▸ **What this task involves**
If a record holds a picture, drop the picture and repeat everything else word for word.

=-=-=

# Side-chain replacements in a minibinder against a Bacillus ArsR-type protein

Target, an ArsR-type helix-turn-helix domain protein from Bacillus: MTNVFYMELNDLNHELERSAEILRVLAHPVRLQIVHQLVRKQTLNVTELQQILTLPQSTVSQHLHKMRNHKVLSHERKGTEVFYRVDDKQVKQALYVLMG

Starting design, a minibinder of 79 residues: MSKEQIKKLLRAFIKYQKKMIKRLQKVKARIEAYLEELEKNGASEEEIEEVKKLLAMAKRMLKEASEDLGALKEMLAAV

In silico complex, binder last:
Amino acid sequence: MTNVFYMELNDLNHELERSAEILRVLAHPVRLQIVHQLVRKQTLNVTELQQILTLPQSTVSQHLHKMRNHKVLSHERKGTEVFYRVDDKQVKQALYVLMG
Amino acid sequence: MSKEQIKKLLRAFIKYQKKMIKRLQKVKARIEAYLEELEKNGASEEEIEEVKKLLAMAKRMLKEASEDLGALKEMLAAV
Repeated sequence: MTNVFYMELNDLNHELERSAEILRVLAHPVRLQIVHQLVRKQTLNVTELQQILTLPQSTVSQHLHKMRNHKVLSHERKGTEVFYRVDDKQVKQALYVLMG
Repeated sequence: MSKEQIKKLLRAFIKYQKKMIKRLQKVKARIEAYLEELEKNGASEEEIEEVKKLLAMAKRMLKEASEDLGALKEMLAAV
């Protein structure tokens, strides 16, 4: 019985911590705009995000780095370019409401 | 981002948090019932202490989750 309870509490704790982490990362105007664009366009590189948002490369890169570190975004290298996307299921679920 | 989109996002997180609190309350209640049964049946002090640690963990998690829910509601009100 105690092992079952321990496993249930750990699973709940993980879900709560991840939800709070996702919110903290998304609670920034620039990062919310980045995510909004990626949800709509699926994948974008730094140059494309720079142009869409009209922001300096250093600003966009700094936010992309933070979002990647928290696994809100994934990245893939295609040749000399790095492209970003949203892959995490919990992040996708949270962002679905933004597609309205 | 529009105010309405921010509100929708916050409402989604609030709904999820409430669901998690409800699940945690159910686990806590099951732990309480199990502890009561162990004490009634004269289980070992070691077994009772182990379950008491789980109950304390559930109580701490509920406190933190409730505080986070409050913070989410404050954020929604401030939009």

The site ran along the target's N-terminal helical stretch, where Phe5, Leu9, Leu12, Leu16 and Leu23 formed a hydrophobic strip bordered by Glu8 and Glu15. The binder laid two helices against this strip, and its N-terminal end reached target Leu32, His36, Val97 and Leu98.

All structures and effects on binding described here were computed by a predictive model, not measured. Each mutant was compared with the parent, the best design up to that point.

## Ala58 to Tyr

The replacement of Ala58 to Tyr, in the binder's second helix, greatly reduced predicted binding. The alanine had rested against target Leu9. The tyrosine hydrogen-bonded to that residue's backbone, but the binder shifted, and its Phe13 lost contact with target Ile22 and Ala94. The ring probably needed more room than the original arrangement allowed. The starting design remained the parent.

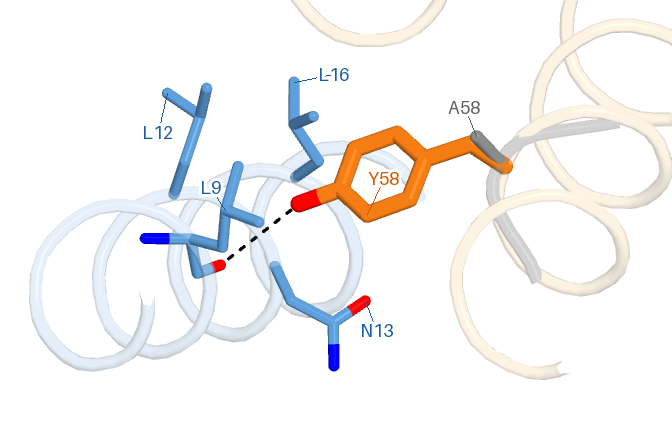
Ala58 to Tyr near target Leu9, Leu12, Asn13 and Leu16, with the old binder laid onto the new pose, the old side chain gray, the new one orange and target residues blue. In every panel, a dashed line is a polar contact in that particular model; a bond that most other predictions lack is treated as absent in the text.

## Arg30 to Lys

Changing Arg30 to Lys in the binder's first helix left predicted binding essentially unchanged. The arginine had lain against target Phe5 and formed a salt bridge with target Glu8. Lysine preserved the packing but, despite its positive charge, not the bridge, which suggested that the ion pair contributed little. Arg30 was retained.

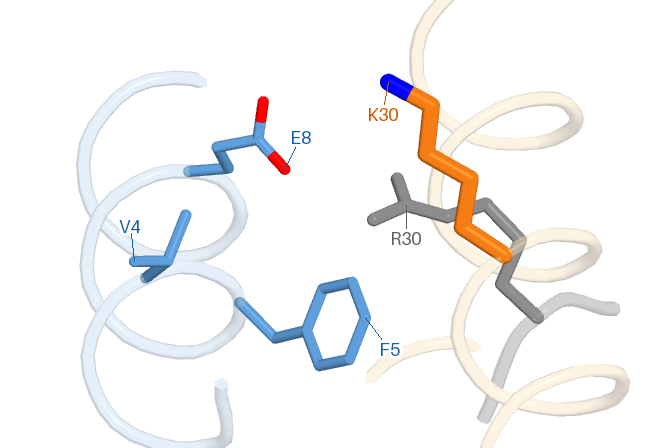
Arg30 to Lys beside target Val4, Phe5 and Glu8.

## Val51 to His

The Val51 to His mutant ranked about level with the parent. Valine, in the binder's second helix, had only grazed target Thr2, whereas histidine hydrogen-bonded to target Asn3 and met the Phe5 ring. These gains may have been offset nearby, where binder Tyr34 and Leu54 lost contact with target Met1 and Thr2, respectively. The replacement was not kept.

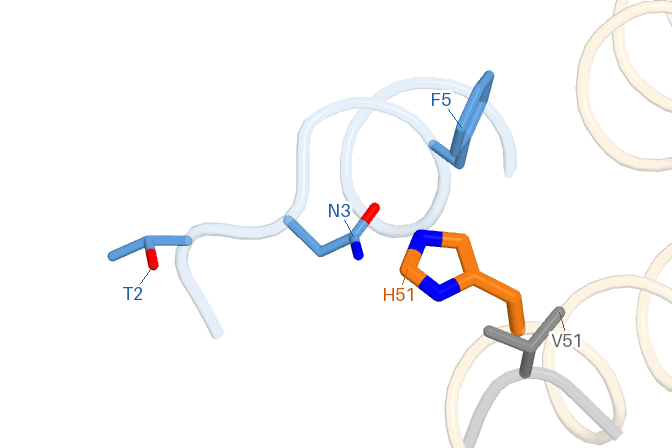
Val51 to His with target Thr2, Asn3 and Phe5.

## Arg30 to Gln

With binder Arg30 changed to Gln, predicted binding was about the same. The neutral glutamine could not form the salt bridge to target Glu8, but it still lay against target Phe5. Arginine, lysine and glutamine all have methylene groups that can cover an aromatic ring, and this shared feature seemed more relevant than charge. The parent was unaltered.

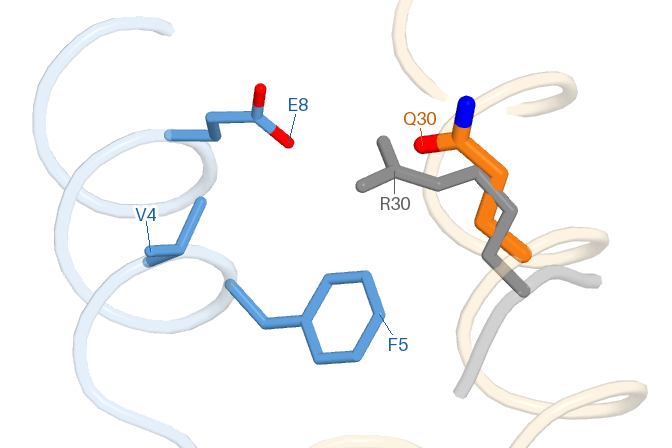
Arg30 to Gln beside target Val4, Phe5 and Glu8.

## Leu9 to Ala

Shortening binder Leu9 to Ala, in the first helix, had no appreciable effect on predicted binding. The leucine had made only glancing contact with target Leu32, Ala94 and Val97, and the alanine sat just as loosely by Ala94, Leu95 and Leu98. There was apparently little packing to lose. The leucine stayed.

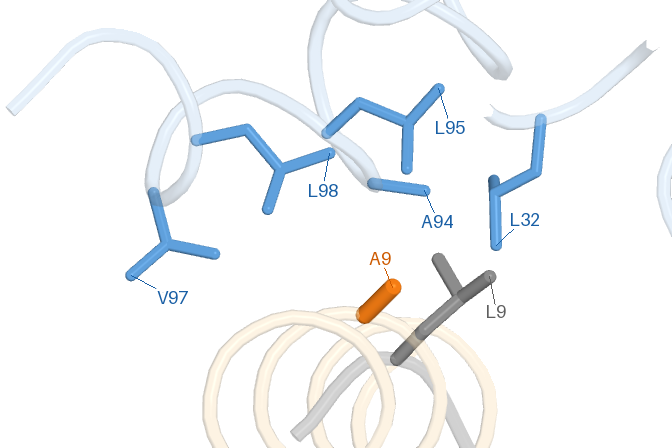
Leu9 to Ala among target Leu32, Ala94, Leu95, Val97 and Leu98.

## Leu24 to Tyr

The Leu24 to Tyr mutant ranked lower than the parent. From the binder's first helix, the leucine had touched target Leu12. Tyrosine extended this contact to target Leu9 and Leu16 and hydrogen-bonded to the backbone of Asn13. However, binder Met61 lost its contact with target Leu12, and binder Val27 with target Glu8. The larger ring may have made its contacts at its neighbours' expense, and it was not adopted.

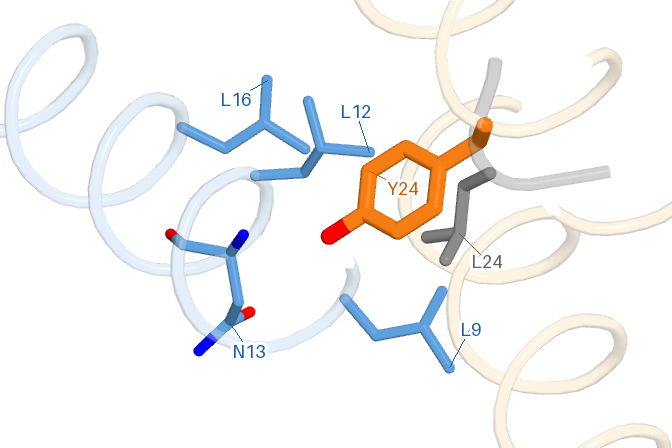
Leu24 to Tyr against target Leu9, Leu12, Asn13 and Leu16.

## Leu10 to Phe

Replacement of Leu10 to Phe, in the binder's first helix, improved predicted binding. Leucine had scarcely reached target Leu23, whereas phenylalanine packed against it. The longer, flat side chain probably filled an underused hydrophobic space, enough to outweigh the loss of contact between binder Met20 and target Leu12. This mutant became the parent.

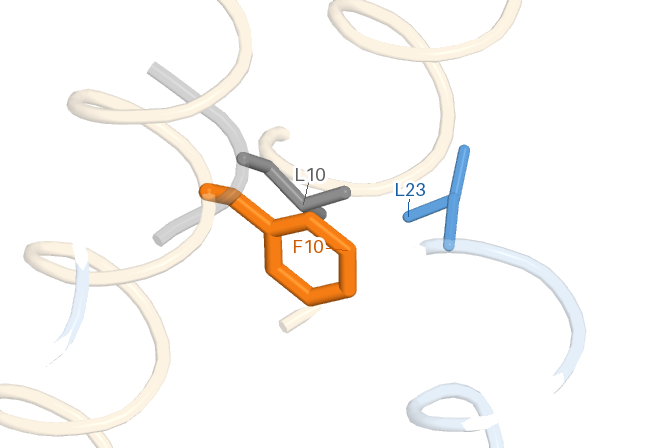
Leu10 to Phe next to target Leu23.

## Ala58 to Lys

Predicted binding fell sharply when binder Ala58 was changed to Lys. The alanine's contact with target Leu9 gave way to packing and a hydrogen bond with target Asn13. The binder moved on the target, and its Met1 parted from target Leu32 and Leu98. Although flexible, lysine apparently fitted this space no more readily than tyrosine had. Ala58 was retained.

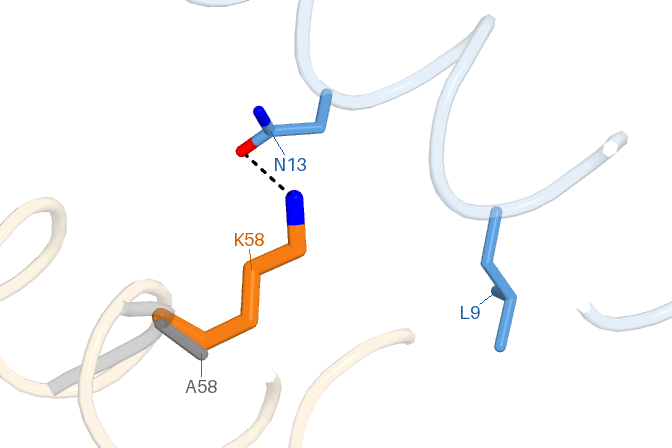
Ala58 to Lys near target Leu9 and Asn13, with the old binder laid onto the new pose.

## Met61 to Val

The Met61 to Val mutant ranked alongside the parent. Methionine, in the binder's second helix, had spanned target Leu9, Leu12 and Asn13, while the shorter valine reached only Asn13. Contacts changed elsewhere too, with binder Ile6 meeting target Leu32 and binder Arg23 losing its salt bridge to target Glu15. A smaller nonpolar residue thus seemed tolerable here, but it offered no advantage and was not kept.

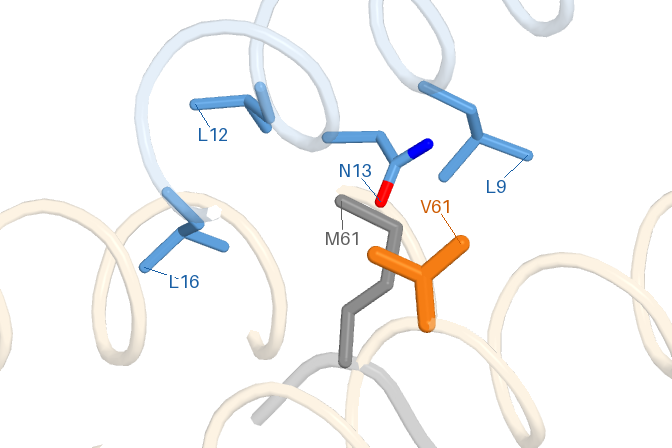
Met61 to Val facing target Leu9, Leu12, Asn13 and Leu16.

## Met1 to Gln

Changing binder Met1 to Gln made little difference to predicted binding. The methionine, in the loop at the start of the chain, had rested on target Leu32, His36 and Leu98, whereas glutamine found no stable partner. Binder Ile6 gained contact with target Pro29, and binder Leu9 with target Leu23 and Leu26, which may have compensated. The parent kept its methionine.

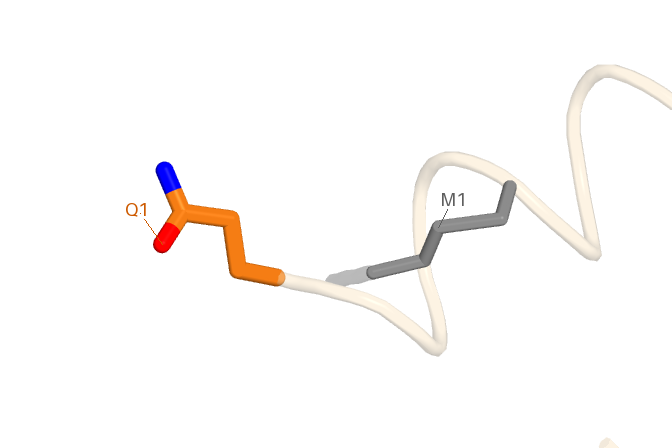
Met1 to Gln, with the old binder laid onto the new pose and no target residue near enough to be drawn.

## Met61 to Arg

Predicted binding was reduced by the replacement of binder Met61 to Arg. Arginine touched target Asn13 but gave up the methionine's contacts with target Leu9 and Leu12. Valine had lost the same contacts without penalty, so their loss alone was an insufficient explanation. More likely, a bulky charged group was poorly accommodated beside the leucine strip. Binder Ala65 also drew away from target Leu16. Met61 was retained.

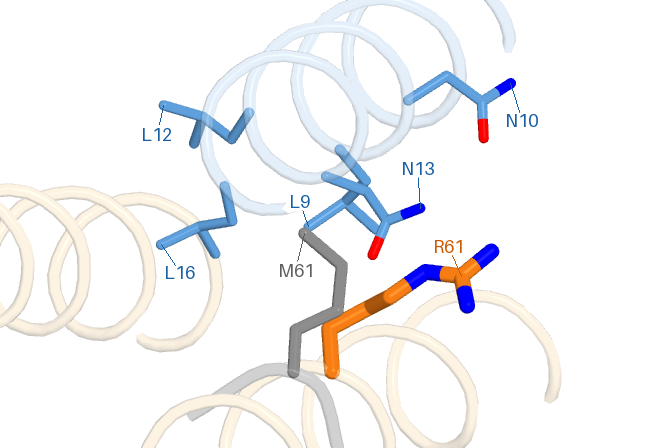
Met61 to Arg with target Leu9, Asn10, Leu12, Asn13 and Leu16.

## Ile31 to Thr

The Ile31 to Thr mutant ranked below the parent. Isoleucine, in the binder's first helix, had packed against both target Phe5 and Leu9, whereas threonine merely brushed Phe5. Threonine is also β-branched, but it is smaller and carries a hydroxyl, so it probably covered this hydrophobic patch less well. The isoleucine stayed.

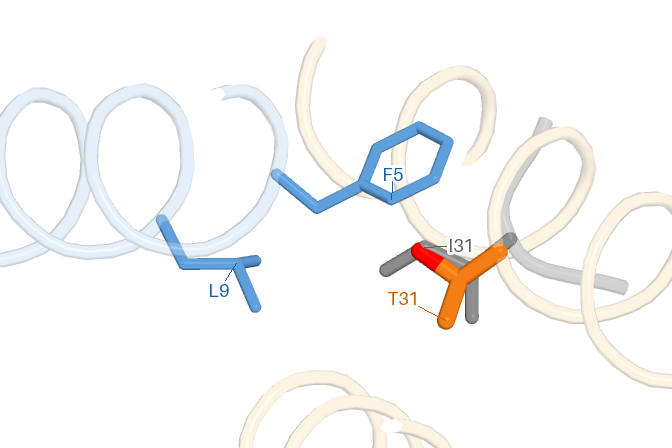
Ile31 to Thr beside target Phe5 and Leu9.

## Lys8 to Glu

=-=-=

▸ **Exercise result**
# Side-chain replacements in a minibinder against a Bacillus ArsR-type protein

Target, an ArsR-type helix-turn-helix domain protein from Bacillus: MTNVFYMELNDLNHELERSAEILRVLAHPVRLQIVHQLVRKQTLNVTELQQILTLPQSTVSQHLHKMRNHKVLSHERKGTEVFYRVDDKQVKQALYVLMG

Starting design, a minibinder of 79 residues: MSKEQIKKLLRAFIKYQKKMIKRLQKVKARIEAYLEELEKNGASEEEIEEVKKLLAMAKRMLKEASEDLGALKEMLAAV

In silico complex, binder last:
Amino acid sequence: MTNVFYMELNDLNHELERSAEILRVLAHPVRLQIVHQLVRKQTLNVTELQQILTLPQSTVSQHLHKMRNHKVLSHERKGTEVFYRVDDKQVKQALYVLMG
Amino acid sequence: MSKEQIKKLLRAFIKYQKKMIKRLQKVKARIEAYLEELEKNGASEEEIEEVKKLLAMAKRMLKEASEDLGALKEMLAAV
Repeated sequence: MTNVFYMELNDLNHELERSAEILRVLAHPVRLQIVHQLVRKQTLNVTELQQILTLPQSTVSQHLHKMRNHKVLSHERKGTEVFYRVDDKQVKQALYVLMG
Repeated sequence: MSKEQIKKLLRAFIKYQKKMIKRLQKVKARIEAYLEELEKNGASEEEIEEVKKLLAMAKRMLKEASEDLGALKEMLAAV
């Protein structure tokens, strides 16, 4: 019985911590705009995000780095370019409401 | 981002948090019932202490989750 309870509490704790982490990362105007664009366009590189948002490369890169570190975004290298996307299921679920 | 989109996002997180609190309350209640049964049946002090640690963990998690829910509601009100 105690092992079952321990496993249930750990699973709940993980879900709560991840939800709070996702919110903290998304609670920034620039990062919310980045995510909004990626949800709509699926994948974008730094140059494309720079142009869409009209922001300096250093600003966009700094936010992309933070979002990647928290696994809100994934990245893939295609040749000399790095492209970003949203892959995490919990992040996708949270962002679905933004597609309205 | 529009105010309405921010509100929708916050409402989604609030709904999820409430669901998690409800699940945690159910686990806590099951732990309480199990502890009561162990004490009634004269289980070992070691077994009772182990379950008491789980109950304390559930109580701490509920406190933190409730505080986070409050913070989410404050954020929604401030939009």

The site ran along the target's N-terminal helical stretch, where Phe5, Leu9, Leu12, Leu16 and Leu23 formed a hydrophobic strip bordered by Glu8 and Glu15. The binder laid two helices against this strip, and its N-terminal end reached target Leu32, His36, Val97 and Leu98.

All structures and effects on binding described here were computed by a predictive model, not measured. Each mutant was compared with the parent, the best design up to that point.

## Ala58 to Tyr

The replacement of Ala58 to Tyr, in the binder's second helix, greatly reduced predicted binding. The alanine had rested against target Leu9. The tyrosine hydrogen-bonded to that residue's backbone, but the binder shifted, and its Phe13 lost contact with target Ile22 and Ala94. The ring probably needed more room than the original arrangement allowed. The starting design remained the parent.

Ala58 to Tyr near target Leu9, Leu12, Asn13 and Leu16, with the old binder laid onto the new pose, the old side chain gray, the new one orange and target residues blue. In every panel, a dashed line is a polar contact in that particular model; a bond that most other predictions lack is treated as absent in the text.

## Arg30 to Lys

Changing Arg30 to Lys in the binder's first helix left predicted binding essentially unchanged. The arginine had lain against target Phe5 and formed a salt bridge with target Glu8. Lysine preserved the packing but, despite its positive charge, not the bridge, which suggested that the ion pair contributed little. Arg30 was retained.

Arg30 to Lys beside target Val4, Phe5 and Glu8.

## Val51 to His

The Val51 to His mutant ranked about level with the parent. Valine, in the binder's second helix, had only grazed target Thr2, whereas histidine hydrogen-bonded to target Asn3 and met the Phe5 ring. These gains may have been offset nearby, where binder Tyr34 and Leu54 lost contact with target Met1 and Thr2, respectively. The replacement was not kept.

Val51 to His with target Thr2, Asn3 and Phe5.

## Arg30 to Gln

With binder Arg30 changed to Gln, predicted binding was about the same. The neutral glutamine could not form the salt bridge to target Glu8, but it still lay against target Phe5. Arginine, lysine and glutamine all have methylene groups that can cover an aromatic ring, and this shared feature seemed more relevant than charge. The parent was unaltered.

Arg30 to Gln beside target Val4, Phe5 and Glu8.

## Leu9 to Ala

Shortening binder Leu9 to Ala, in the first helix, had no appreciable effect on predicted binding. The leucine had made only glancing contact with target Leu32, Ala94 and Val97, and the alanine sat just as loosely by Ala94, Leu95 and Leu98. There was apparently little packing to lose. The leucine stayed.

Leu9 to Ala among target Leu32, Ala94, Leu95, Val97 and Leu98.

## Leu24 to Tyr

The Leu24 to Tyr mutant ranked lower than the parent. From the binder's first helix, the leucine had touched target Leu12. Tyrosine extended this contact to target Leu9 and Leu16 and hydrogen-bonded to the backbone of Asn13. However, binder Met61 lost its contact with target Leu12, and binder Val27 with target Glu8. The larger ring may have made its contacts at its neighbours' expense, and it was not adopted.

Leu24 to Tyr against target Leu9, Leu12, Asn13 and Leu16.

## Leu10 to Phe

Replacement of Leu10 to Phe, in the binder's first helix, improved predicted binding. Leucine had scarcely reached target Leu23, whereas phenylalanine packed against it. The longer, flat side chain probably filled an underused hydrophobic space, enough to outweigh the loss of contact between binder Met20 and target Leu12. This mutant became the parent.

Leu10 to Phe next to target Leu23.

## Ala58 to Lys

Predicted binding fell sharply when binder Ala58 was changed to Lys. The alanine's contact with target Leu9 gave way to packing and a hydrogen bond with target Asn13. The binder moved on the target, and its Met1 parted from target Leu32 and Leu98. Although flexible, lysine apparently fitted this space no more readily than tyrosine had. Ala58 was retained.

Ala58 to Lys near target Leu9 and Asn13, with the old binder laid onto the new pose.

## Met61 to Val

The Met61 to Val mutant ranked alongside the parent. Methionine, in the binder's second helix, had spanned target Leu9, Leu12 and Asn13, while the shorter valine reached only Asn13. Contacts changed elsewhere too, with binder Ile6 meeting target Leu32 and binder Arg23 losing its salt bridge to target Glu15. A smaller nonpolar residue thus seemed tolerable here, but it offered no advantage and was not kept.

Met61 to Val facing target Leu9, Leu12, Asn13 and Leu16.

## Met1 to Gln

Changing binder Met1 to Gln made little difference to predicted binding. The methionine, in the loop at the start of the chain, had rested on target Leu32, His36 and Leu98, whereas glutamine found no stable partner. Binder Ile6 gained contact with target Pro29, and binder Leu9 with target Leu23 and Leu26, which may have compensated. The parent kept its methionine.

Met1 to Gln, with the old binder laid onto the new pose and no target residue near enough to be drawn.

## Met61 to Arg

Predicted binding was reduced by the replacement of binder Met61 to Arg. Arginine touched target Asn13 but gave up the methionine's contacts with target Leu9 and Leu12. Valine had lost the same contacts without penalty, so their loss alone was an insufficient explanation. More likely, a bulky charged group was poorly accommodated beside the leucine strip. Binder Ala65 also drew away from target Leu16. Met61 was retained.

Met61 to Arg with target Leu9, Asn10, Leu12, Asn13 and Leu16.

## Ile31 to Thr

The Ile31 to Thr mutant ranked below the parent. Isoleucine, in the binder's first helix, had packed against both target Phe5 and Leu9, whereas threonine merely brushed Phe5. Threonine is also β-branched, but it is smaller and carries a hydroxyl, so it probably covered this hydrophobic patch less well. The isoleucine stayed.

Ile31 to Thr beside target Phe5 and Leu9.

## Lys8 to Glu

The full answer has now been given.